Is $\int\frac{-1}{\sqrt{-x^2+1}}$ equal to $\arccos$ or $\arcsin$?

Question

Is this correct?

$$\int\frac{-1}{\sqrt{-x^2+1}}dx = \arccos(x) +c = -\arcsin(x) +c $$

Or is it just $$\int\frac{-1}{\sqrt{-x^2+1}}dx = -\arcsin(x) +c $$

because $$\frac{d}{dx}(\arccos(x))=\frac{-1}{\sqrt{-x^2+1}}$$

Answer 1

We know that $$ \int\frac{-1}{\sqrt{-x^2+1}}dx = \arccos x +C_1. $$ The constant $C_1$ can be manipulated as $1+C_2$, $1000-C_2$, or what ever we want.
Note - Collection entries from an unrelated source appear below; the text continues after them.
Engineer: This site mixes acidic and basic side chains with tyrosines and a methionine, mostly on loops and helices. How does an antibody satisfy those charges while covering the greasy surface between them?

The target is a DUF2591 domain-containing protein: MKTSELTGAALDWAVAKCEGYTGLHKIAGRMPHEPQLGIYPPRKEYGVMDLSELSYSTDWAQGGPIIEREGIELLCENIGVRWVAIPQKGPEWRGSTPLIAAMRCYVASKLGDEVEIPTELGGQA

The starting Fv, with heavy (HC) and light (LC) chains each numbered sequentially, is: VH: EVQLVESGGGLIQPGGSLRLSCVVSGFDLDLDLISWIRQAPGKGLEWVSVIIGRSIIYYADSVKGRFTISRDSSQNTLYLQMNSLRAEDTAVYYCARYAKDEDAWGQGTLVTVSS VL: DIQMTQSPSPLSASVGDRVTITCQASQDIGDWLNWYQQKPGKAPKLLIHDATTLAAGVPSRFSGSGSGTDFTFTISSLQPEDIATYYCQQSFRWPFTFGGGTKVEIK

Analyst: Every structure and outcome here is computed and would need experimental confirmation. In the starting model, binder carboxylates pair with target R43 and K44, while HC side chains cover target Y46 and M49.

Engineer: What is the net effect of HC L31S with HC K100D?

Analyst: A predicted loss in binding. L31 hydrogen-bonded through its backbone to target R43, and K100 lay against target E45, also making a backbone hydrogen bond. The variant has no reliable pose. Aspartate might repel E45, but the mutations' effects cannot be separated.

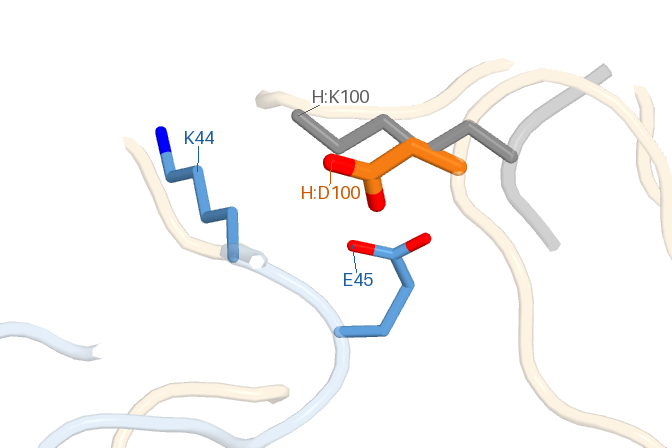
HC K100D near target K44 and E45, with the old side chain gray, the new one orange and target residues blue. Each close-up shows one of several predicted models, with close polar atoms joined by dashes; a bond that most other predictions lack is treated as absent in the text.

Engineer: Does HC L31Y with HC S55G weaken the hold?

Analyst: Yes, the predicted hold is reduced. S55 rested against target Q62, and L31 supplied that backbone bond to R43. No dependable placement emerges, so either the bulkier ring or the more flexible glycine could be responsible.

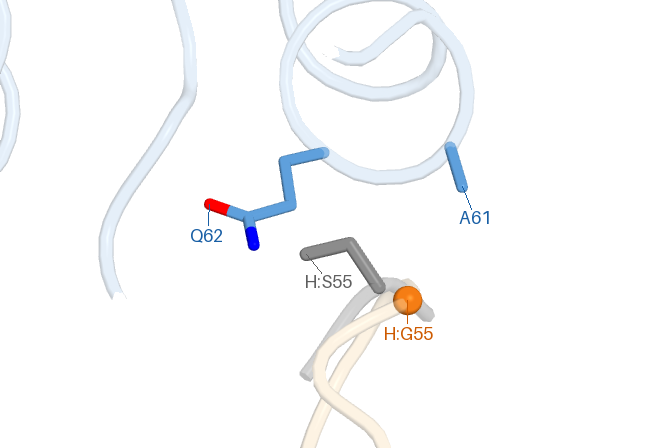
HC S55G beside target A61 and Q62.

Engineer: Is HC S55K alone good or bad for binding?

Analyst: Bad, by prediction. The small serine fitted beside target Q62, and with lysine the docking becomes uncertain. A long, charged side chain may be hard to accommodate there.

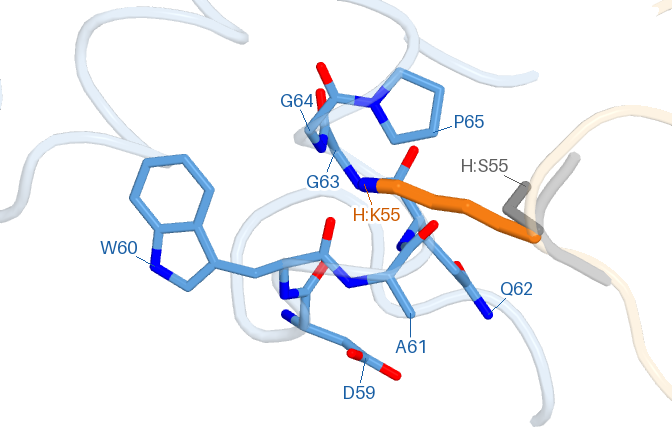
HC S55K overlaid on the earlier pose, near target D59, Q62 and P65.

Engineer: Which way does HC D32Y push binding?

In this case, we will choose $C_1=-\dfrac\pi2+C_2$, then $$ \arccos x +C_1=\arccos x -\dfrac\pi2+C_2. $$ Using basic trigonometry identity, we know that $\arcsin x+\arccos x=\dfrac\pi2$. Try to draw the right triangle, you will easily prove it the identity. Hence $$ \int\frac{-1}{\sqrt{-x^2+1}}dx $$ can also be written as $$ \arccos x +C_1\quad\text{or}\quad-\arcsin x +C_2. $$ Both are interchangeably.